* ASSIGNMENT *
Each line from the one containing "## CDR-H2 and the light-chain contacts" through the last line of the entries below is to be transcribed exactly. Nothing else belongs in the reply.
= = =
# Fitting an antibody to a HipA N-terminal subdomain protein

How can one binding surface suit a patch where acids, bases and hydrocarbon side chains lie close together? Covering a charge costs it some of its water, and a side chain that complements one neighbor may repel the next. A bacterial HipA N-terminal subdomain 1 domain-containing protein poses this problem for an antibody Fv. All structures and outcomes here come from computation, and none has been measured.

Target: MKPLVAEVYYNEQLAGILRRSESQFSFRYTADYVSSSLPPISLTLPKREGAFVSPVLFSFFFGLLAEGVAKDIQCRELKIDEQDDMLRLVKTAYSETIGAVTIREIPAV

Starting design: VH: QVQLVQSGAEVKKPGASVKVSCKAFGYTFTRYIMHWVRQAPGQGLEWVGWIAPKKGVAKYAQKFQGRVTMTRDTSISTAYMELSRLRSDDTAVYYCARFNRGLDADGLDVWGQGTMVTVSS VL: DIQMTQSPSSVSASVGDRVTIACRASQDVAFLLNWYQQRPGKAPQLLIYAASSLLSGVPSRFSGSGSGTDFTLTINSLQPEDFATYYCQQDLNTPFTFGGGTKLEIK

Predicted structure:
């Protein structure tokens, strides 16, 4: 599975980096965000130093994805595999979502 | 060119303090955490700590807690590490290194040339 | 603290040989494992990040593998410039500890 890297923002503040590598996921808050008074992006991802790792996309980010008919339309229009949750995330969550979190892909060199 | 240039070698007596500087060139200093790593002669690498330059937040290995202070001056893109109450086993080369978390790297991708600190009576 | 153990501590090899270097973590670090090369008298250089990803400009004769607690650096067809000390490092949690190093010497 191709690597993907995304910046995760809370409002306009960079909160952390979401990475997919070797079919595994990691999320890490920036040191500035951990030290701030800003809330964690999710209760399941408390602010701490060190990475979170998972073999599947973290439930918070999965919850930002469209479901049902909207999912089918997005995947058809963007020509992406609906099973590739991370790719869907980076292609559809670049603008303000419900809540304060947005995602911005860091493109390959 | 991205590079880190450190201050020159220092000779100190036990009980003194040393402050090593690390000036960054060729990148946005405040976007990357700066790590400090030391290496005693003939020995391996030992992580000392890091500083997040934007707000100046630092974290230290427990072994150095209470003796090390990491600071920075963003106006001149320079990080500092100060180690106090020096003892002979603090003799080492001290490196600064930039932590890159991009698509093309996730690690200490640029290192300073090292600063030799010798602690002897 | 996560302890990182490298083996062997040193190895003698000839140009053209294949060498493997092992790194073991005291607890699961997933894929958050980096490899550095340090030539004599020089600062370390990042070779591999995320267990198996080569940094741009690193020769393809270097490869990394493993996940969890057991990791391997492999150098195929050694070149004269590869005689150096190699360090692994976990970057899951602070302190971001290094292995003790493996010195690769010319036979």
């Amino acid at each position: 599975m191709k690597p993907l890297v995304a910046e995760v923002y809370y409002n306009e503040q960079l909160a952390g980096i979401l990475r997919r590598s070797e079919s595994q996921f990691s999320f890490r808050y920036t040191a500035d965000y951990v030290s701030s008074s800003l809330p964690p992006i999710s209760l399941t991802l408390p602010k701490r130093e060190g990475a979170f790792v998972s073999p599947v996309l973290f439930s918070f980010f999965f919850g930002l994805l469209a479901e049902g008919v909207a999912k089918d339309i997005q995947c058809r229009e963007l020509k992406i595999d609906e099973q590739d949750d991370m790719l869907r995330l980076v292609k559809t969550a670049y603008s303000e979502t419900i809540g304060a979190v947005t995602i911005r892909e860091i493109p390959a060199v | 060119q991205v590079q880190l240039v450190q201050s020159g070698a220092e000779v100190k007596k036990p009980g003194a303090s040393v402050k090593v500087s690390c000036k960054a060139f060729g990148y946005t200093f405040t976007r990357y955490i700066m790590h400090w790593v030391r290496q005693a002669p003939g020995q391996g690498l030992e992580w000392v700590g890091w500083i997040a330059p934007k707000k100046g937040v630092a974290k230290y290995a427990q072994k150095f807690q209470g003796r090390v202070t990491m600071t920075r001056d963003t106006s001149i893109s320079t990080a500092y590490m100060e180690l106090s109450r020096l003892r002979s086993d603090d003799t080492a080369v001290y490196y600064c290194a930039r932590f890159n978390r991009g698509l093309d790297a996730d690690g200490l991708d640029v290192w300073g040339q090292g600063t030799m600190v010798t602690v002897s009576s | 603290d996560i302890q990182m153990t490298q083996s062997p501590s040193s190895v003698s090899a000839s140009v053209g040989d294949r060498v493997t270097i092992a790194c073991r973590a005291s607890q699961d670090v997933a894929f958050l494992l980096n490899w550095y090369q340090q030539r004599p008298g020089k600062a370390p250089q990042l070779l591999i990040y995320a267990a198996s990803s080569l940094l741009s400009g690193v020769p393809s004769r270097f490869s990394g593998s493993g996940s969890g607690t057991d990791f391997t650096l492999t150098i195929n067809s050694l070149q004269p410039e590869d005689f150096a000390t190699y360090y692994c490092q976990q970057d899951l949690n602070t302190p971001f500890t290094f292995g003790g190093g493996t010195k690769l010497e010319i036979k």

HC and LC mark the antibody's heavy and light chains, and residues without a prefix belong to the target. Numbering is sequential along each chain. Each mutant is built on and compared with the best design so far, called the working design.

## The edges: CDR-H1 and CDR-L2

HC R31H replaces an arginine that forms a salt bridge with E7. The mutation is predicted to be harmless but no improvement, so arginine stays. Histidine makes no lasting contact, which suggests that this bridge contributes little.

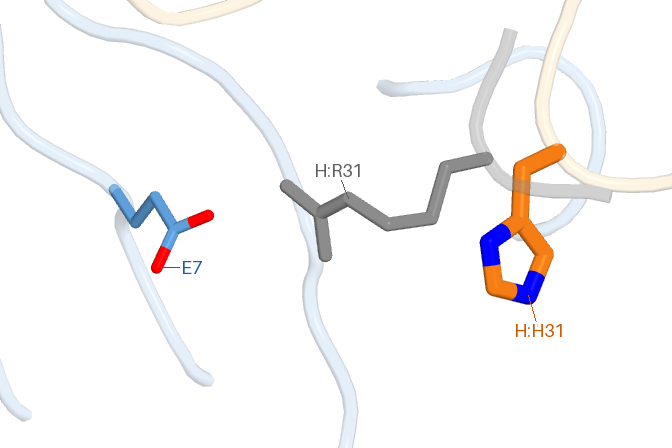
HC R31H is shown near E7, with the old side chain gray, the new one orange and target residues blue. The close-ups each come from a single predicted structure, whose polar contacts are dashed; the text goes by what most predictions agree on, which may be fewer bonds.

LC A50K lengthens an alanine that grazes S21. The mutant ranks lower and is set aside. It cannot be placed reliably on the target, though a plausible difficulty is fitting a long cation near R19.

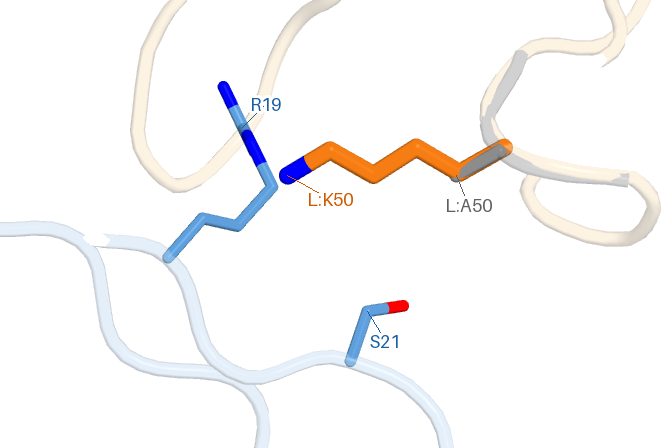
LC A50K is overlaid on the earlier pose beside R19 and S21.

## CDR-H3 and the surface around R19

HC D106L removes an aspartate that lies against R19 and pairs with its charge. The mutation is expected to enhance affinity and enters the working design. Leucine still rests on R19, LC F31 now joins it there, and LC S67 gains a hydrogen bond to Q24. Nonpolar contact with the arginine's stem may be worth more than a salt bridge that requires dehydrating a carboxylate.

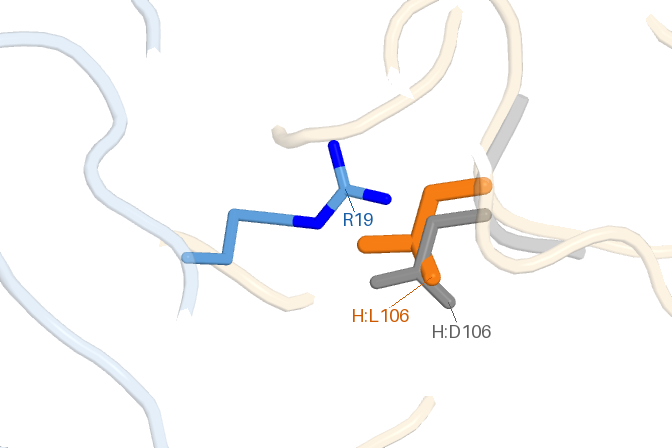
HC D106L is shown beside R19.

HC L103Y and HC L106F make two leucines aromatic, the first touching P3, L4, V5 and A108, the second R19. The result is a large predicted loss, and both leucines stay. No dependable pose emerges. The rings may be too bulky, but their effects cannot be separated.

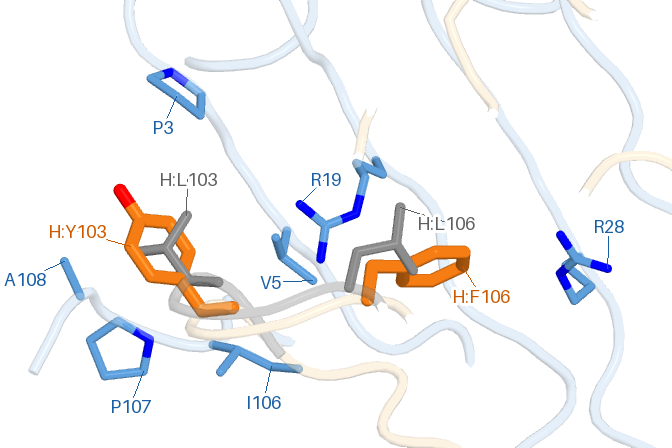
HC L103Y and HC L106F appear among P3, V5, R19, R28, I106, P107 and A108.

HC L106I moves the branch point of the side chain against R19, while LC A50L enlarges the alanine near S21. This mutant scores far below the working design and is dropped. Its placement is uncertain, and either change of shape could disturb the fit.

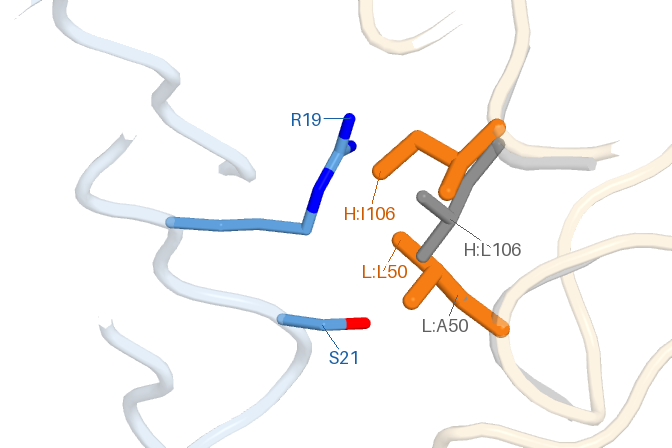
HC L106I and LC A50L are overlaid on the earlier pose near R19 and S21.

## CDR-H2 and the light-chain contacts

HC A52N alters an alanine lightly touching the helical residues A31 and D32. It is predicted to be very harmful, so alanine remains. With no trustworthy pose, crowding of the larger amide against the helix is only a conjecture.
= = =
* WRITTEN RESPONSE *
## CDR-H2 and the light-chain contacts

HC A52N alters an alanine lightly touching the helical residues A31 and D32. It is predicted to be very harmful, so alanine remains. With no trustworthy pose, crowding of the larger amide against the helix is only a conjecture.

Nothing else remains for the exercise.